**Exercise input**.
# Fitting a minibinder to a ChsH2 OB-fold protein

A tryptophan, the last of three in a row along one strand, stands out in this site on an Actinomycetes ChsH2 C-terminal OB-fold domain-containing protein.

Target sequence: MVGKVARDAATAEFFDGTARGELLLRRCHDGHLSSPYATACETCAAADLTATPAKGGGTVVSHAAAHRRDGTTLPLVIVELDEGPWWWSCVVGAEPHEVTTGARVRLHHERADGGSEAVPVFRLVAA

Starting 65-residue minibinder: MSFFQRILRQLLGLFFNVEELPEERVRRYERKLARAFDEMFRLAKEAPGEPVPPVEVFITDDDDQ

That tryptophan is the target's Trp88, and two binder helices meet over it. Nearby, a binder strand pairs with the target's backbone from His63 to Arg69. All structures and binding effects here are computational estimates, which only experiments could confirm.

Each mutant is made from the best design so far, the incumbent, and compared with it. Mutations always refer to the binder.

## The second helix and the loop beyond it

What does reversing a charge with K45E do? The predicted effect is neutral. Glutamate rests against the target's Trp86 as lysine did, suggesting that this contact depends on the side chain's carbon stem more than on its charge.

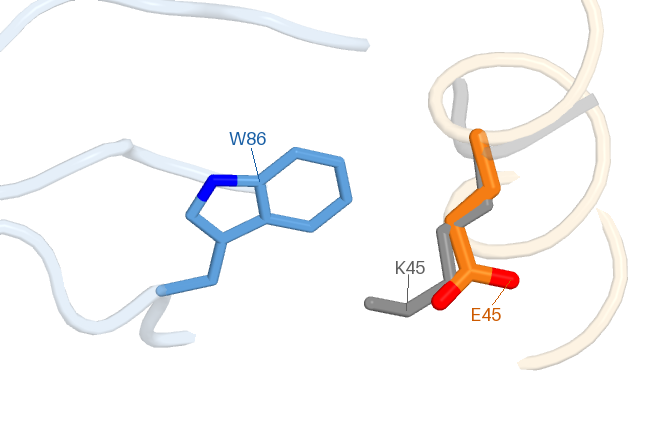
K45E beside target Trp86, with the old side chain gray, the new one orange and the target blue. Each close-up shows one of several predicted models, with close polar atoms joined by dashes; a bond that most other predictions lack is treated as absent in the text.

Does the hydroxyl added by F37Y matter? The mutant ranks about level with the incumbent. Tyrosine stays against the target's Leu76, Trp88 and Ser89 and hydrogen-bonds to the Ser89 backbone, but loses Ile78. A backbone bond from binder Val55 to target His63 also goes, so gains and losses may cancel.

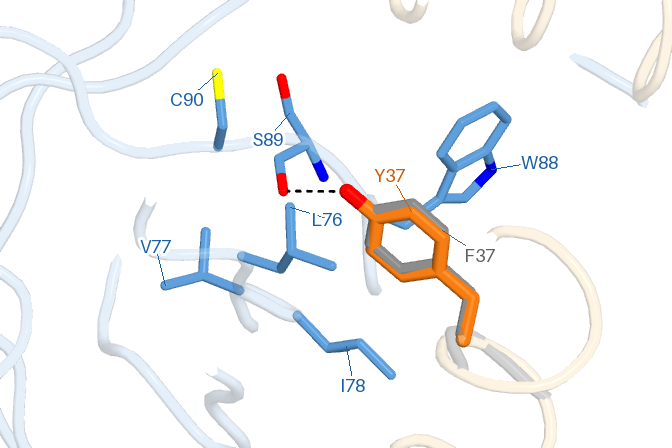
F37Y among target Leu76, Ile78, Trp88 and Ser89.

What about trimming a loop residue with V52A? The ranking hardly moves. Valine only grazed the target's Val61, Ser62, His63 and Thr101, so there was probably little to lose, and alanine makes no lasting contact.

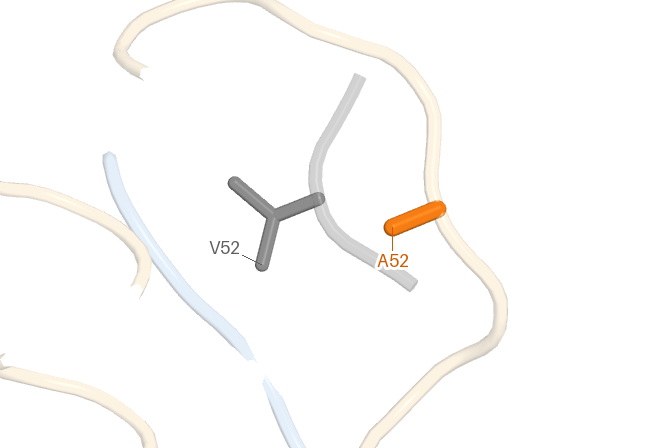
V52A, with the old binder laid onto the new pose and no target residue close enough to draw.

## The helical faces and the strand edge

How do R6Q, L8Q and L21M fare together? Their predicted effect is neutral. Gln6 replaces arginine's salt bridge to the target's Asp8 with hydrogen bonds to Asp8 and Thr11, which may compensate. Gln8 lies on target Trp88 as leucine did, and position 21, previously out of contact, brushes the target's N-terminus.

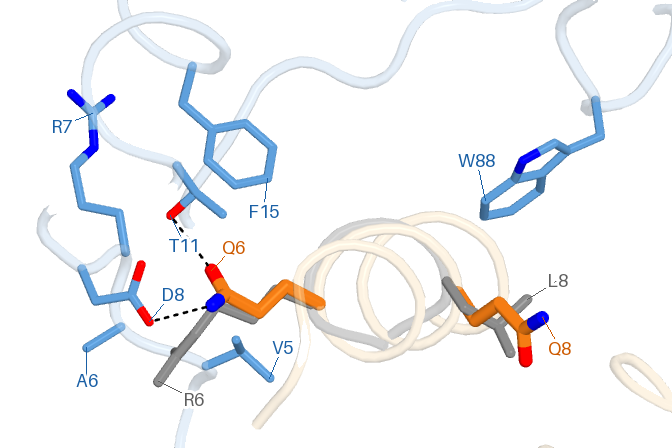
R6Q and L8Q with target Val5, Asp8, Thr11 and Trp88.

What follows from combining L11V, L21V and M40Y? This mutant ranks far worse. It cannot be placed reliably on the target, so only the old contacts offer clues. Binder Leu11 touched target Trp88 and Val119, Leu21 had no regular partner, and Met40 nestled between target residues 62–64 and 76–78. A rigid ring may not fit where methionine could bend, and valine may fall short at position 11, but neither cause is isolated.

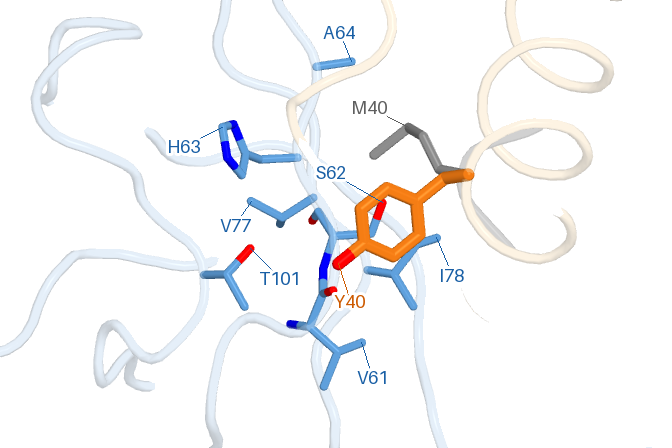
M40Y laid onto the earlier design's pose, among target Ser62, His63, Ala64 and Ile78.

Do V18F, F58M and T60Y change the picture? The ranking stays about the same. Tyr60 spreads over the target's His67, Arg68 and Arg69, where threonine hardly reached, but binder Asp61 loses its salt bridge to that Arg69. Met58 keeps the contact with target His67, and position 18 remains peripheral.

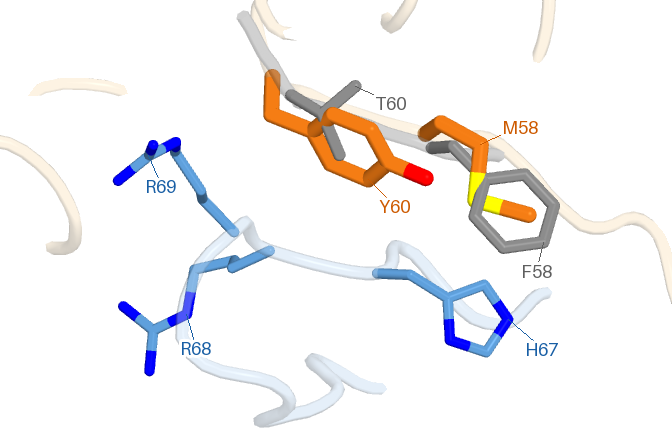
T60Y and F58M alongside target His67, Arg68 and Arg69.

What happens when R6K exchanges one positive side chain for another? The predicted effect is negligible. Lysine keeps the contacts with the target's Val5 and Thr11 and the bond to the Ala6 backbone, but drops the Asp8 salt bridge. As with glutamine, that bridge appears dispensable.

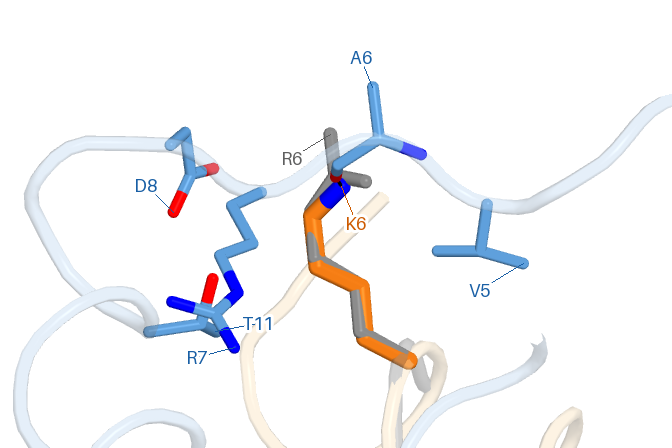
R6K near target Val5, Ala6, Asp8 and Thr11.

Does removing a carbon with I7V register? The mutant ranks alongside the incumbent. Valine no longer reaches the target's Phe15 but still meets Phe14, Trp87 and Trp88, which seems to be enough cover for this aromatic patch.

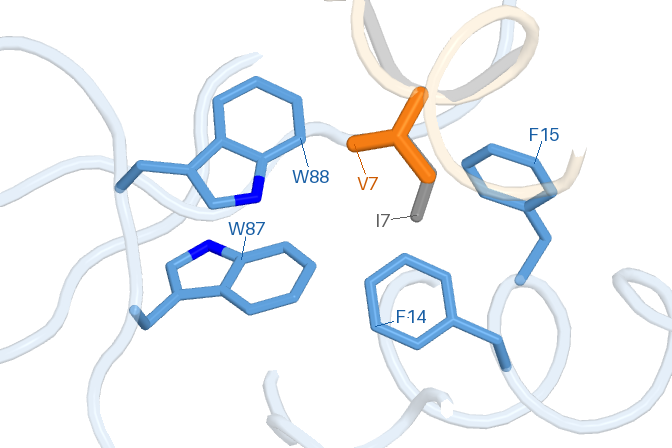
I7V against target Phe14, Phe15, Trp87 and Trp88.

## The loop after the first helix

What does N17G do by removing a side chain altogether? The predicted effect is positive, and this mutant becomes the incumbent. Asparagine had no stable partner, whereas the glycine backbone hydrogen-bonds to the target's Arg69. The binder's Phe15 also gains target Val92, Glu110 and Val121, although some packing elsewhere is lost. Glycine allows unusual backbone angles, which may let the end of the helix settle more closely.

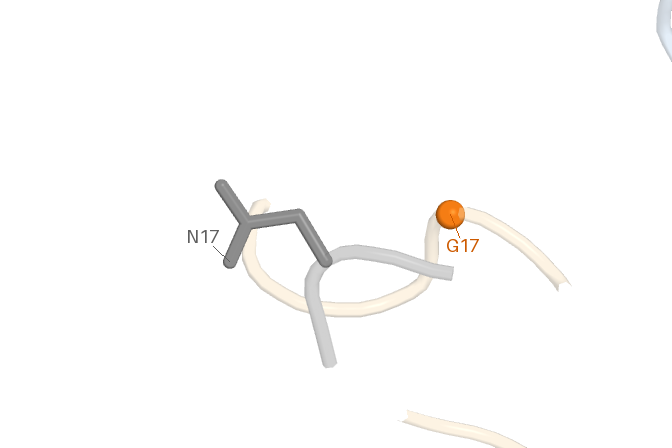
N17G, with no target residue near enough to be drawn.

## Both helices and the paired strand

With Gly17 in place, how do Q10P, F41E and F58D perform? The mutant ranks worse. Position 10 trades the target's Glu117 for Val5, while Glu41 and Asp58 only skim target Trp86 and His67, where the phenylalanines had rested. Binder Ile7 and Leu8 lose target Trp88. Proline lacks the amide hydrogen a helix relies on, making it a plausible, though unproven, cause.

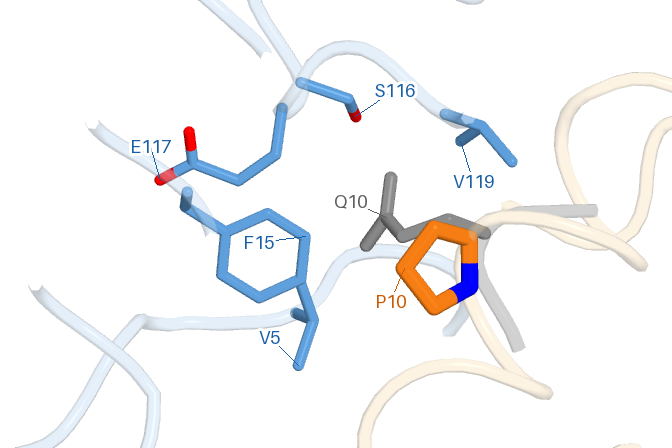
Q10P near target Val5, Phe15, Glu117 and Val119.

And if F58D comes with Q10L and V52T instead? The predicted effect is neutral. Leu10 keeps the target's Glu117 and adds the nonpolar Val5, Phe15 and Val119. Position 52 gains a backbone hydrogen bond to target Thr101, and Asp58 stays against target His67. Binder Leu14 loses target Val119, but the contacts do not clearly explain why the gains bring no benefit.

**Exercise details**. In the records above, find the line containing "What does reversing" and the line containing "K45E beside target", then give both of them again word for word along with every line between. Omit any pictures.

**Answer for the task**.
What does reversing a charge with K45E do? The predicted effect is neutral. Glutamate rests against the target's Trp86 as lysine did, suggesting that this contact depends on the side chain's carbon stem more than on its charge.

K45E beside target Trp86, with the old side chain gray, the new one orange and the target blue. Each close-up shows one of several predicted models, with close polar atoms joined by dashes; a bond that most other predictions lack is treated as absent in the text.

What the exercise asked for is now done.